I have integrated TensorRT 7.1.3.4. and I am running into the problem that my segmentation result has an offset of about ~6 pixels in both x- and y-dimension. (The input size is 256,256,3)
I have done the following steps:
1.) Convert PB file to ONNX using tf2onnx with opset 11 (opsets before do not work in TRT due to ResizeNearestNeighbor op)
2.) Build engine in CPP following ONNXMNIST sample code
3.) Inference in CPP following ONNXMNIST sample code
I already did some analysis to figure out that the issue lies somehow in the building of the CPP tensorRT engine:
4.) trtexec.exe --explicitBatch --onnx=enet.onnx --saveEngine=enetTRT.engine --workspace=1000
taking the engine from here and using it for inference in the product code results in the same issue
5.) I build onnxruntime with tensorRT execution provider, created a session with the same onnx model and cached the resulting engine. Using this engine in the product code works correctly.
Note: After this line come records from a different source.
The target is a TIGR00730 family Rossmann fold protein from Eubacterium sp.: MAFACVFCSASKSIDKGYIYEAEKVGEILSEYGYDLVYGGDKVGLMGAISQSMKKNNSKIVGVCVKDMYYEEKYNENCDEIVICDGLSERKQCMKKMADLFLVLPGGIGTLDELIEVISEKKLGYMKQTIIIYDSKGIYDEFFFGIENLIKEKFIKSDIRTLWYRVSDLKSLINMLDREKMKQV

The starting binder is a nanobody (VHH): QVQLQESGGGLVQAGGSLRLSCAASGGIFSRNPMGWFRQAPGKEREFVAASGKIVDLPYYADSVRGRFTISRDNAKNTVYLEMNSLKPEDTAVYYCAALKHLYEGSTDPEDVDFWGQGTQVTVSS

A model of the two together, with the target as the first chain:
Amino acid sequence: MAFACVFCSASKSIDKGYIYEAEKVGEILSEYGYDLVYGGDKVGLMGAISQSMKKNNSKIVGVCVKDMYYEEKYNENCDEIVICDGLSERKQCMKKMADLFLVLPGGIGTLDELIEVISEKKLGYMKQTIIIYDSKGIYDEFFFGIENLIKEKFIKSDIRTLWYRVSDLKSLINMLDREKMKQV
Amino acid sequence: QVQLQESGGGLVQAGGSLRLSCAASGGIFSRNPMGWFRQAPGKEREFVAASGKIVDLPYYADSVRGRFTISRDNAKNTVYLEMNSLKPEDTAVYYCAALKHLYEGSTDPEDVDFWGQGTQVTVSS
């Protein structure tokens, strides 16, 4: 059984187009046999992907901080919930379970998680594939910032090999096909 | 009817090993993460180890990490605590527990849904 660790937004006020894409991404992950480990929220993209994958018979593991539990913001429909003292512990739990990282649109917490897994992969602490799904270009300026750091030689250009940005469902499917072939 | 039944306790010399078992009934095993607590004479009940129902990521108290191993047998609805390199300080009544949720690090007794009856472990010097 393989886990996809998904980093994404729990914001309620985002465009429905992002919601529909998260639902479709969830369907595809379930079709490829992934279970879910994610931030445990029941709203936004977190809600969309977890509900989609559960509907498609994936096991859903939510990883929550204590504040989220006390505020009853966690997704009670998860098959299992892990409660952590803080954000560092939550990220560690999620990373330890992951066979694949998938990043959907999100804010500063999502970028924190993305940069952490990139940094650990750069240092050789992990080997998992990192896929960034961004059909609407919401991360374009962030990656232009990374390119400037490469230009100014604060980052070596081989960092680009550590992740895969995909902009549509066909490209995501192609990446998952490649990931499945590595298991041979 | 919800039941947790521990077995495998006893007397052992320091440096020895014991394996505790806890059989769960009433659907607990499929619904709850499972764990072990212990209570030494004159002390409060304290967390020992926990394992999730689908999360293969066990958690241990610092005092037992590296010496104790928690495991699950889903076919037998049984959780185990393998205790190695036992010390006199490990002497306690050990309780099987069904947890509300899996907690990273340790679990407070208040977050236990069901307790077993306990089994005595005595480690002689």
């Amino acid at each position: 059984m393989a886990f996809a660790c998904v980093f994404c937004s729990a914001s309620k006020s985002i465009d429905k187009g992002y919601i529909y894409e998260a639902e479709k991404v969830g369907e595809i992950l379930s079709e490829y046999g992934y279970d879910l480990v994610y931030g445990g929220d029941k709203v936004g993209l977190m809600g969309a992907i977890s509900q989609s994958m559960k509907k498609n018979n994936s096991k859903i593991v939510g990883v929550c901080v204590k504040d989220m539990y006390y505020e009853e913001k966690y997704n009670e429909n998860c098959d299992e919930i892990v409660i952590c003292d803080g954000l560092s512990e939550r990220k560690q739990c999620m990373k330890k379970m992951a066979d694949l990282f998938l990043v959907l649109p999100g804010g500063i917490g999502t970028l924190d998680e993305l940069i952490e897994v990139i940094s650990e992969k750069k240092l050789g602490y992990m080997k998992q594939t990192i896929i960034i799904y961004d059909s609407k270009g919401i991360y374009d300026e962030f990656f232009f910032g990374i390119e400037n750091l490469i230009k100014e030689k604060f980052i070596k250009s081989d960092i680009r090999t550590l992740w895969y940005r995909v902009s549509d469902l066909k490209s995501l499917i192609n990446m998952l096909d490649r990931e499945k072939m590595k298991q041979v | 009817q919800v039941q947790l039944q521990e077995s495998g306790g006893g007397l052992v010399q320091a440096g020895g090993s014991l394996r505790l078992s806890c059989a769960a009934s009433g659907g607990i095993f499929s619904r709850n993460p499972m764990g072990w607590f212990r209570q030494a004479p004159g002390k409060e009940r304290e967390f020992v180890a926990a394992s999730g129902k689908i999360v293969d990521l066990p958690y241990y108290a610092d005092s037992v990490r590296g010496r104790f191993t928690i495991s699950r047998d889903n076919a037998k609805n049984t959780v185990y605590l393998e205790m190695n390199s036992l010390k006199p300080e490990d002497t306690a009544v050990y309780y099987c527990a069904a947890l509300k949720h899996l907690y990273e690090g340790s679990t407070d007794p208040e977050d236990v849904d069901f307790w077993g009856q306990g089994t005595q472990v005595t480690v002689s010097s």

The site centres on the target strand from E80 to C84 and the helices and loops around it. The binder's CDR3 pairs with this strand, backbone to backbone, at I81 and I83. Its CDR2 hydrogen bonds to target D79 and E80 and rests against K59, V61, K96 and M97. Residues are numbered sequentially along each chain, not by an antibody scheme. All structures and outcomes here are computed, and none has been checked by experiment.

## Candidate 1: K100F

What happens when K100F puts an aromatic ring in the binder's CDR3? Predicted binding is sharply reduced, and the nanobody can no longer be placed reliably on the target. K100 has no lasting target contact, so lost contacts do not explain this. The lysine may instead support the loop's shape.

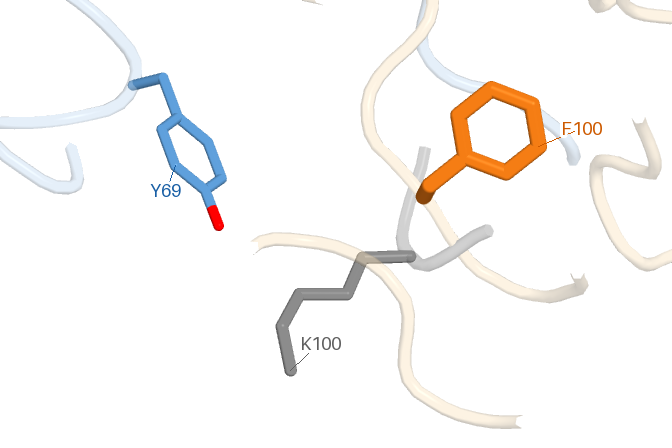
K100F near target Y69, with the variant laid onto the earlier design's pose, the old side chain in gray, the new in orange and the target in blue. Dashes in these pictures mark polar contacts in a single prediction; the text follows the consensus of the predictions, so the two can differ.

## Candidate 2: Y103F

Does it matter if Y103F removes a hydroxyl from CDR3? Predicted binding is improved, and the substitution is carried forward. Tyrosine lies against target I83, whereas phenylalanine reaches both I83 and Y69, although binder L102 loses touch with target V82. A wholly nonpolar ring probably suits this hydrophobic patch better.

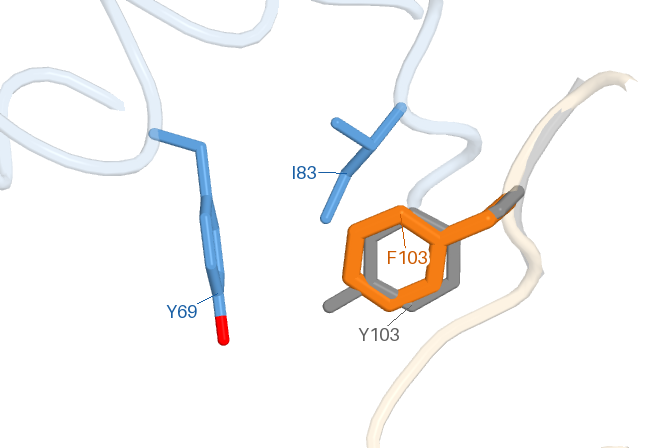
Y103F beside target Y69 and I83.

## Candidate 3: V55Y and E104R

6.) I took the engines created by trtexec and by my own implementation and ran them through onnxruntime → same offset issue.
→ So the issue definitely is caused by the engine. My question is: What is onnxruntime doing correctly that tensorrt isn’t? I have been trying different parameterizations of tensorRT to no avail,
I have seen the following parameters in the onnxruntime description:
“By default TensorRT execution provider builds an ICudaEngine with max workspace size = 1 GB, max partition iterations = 1000, min subgraph size = 1, FP16 mode is disabled and TensorRT engine caching is disabled.”
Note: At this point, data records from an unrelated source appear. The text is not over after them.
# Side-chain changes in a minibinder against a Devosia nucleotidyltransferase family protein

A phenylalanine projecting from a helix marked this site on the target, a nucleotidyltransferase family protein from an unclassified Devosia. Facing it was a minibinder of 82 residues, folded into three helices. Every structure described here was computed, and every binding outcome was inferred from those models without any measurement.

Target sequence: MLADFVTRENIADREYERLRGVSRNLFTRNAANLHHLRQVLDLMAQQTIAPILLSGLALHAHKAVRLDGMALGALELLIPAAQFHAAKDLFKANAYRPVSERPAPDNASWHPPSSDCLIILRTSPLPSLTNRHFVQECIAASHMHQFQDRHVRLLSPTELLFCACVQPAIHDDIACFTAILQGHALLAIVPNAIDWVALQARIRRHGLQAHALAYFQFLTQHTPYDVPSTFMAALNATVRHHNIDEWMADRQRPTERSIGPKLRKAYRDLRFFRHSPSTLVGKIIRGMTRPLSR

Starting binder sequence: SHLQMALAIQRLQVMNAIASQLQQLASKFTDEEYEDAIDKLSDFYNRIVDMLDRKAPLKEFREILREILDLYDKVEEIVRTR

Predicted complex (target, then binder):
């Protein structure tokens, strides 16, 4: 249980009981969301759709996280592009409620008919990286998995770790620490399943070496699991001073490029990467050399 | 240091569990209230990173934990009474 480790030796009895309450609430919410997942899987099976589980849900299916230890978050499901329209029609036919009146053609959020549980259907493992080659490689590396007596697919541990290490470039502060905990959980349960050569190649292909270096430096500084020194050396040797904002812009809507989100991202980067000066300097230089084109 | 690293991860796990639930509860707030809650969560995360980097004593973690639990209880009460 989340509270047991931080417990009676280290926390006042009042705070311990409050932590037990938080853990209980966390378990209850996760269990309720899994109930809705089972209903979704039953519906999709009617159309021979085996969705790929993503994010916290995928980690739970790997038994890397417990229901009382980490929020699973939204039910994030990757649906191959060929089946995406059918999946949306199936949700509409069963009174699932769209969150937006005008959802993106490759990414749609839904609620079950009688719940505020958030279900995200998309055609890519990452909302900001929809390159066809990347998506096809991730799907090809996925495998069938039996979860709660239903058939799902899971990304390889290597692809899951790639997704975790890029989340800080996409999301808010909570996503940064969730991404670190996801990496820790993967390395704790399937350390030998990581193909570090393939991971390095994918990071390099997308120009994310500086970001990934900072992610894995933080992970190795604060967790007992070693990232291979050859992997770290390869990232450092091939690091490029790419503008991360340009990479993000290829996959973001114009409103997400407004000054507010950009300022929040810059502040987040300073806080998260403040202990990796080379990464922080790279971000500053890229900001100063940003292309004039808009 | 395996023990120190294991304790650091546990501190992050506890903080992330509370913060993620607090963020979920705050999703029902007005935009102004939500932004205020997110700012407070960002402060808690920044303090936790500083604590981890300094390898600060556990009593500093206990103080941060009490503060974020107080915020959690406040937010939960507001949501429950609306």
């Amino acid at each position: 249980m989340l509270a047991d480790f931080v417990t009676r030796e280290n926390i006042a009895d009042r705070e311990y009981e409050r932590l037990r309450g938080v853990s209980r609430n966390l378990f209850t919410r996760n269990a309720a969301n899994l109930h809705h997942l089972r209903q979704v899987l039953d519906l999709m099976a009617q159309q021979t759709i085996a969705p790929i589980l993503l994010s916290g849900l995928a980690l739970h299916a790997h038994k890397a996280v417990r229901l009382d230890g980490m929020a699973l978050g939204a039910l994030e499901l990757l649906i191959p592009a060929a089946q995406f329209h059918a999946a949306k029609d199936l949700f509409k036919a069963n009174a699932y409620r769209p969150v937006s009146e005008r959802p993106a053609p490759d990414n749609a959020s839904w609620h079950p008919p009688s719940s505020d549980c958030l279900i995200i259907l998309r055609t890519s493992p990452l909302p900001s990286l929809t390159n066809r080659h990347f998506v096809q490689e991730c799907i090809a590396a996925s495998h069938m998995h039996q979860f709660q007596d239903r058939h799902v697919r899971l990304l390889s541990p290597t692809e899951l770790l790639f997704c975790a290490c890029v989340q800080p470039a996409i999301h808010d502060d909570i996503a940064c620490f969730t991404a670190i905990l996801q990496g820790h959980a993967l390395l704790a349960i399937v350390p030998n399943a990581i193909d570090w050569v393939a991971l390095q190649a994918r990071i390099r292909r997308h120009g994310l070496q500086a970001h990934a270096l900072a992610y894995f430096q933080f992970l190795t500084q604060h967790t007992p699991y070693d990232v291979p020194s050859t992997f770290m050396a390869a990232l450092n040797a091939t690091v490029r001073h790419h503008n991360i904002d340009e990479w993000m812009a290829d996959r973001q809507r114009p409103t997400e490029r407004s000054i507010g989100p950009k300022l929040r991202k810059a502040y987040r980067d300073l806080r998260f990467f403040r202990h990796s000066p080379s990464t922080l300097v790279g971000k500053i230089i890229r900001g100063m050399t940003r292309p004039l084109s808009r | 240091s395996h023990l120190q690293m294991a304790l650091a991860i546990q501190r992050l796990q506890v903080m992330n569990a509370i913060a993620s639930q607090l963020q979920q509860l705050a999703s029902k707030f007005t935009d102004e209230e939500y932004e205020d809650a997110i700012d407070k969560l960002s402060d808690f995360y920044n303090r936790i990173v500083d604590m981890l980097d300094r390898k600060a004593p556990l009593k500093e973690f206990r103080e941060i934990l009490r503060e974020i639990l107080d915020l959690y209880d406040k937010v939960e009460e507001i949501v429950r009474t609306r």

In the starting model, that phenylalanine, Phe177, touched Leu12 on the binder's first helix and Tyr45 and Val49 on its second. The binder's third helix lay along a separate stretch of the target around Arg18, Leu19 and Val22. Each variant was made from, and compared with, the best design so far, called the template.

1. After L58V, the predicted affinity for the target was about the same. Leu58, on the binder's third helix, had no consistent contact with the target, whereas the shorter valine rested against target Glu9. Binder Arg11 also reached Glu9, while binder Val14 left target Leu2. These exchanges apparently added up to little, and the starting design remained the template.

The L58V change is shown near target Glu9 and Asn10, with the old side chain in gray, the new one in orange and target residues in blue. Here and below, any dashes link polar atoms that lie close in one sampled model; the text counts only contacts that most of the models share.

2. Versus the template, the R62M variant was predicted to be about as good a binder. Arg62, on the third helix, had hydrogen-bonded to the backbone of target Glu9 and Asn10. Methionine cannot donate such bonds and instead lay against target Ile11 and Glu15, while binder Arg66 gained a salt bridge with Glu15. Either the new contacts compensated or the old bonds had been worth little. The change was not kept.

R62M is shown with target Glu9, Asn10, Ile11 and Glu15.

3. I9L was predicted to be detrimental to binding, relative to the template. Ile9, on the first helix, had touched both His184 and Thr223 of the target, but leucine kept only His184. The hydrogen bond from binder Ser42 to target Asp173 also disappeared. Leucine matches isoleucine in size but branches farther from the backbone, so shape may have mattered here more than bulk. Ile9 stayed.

However, I didnt find anything in the CPP API to set the subgraph size. And setting the SetMinTiminingIterations to 1000 also results in a much longer build time ( several minutes compared to <1min), which also seems wrong.
Environment
TensorRT Version: 7.1.3.4
GPU Type: Quadro M2200
Nvidia Driver Version: 452.39
CUDA Version: 11.0
CUDNN Version: 8.0
Operating System + Version: Win10
Relevant Files
I can’t share my exact model, however i think it should be reproducible with the standard enet model.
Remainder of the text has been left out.